- Diocese: Diocese of Oxford
- In office: 2021–present
- Other post: Archdeacon of The Meon (2011–2021)

Orders
- Ordination: 1997 (deacon) 1998 (priest)
- Consecration: 14 April 2021 by Sarah Mullally

Personal details
- Born: Gavin Andrew Collins 31 December 1966 (age 59)
- Denomination: Anglicanism
- Alma mater: Trinity Hall, Cambridge College of Law, Guildford Trinity College, Bristol

= Gavin Collins =

British Anglican bishop (born 1966)

Gavin Andrew Collins (born 31 December 1966) is a British Anglican bishop. He has been Bishop of Dorchester, an area bishop in the Diocese of Oxford, since 14 April 2021. From 2011 to 2021, he had been Archdeacon of The Meon in the Diocese of Portsmouth in Hampshire.
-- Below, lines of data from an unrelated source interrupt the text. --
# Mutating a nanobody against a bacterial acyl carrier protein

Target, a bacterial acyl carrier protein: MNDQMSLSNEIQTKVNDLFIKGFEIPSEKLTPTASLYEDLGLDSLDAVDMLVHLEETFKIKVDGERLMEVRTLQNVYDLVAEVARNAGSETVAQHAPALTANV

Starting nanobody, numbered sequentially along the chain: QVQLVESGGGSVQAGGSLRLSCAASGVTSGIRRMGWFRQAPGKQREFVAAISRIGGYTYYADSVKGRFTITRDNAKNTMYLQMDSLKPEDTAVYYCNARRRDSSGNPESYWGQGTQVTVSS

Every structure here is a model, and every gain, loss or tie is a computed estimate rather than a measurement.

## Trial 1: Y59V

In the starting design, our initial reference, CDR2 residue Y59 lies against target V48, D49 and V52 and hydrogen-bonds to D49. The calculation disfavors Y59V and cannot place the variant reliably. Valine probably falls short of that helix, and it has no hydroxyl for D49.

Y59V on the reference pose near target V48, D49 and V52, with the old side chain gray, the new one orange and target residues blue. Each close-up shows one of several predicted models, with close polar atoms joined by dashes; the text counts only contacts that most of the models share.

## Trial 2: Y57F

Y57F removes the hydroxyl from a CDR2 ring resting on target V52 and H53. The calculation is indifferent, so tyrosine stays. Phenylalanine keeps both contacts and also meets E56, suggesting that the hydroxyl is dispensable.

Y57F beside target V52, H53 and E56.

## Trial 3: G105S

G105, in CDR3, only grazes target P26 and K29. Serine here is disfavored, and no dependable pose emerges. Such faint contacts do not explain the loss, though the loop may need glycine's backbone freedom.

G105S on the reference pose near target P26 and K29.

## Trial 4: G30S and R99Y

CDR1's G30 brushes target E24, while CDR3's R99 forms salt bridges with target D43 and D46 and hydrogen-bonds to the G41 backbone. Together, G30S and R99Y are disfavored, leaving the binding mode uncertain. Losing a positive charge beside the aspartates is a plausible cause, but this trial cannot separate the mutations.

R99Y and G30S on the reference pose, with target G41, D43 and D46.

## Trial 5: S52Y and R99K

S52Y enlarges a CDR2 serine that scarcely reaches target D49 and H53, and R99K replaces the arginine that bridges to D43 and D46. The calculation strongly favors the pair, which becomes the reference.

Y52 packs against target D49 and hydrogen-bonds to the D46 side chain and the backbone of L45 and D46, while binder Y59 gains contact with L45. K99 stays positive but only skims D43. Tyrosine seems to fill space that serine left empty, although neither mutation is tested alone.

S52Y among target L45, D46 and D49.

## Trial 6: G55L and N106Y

==Early life and education==
Collins was born on 31 December 1966, and grew up in Sussex, England. He was educated at Sackville School, a comprehensive school in East Grinstead. He read law at Trinity Hall, Cambridge, graduating with a Bachelor of Arts (BA) degree in 1989, automatically progressing to a Master of Arts (MA Cantab) in 1993. While at Cambridge University, he served as prayer secretary of the Cambridge Inter-Collegiate Christian Union.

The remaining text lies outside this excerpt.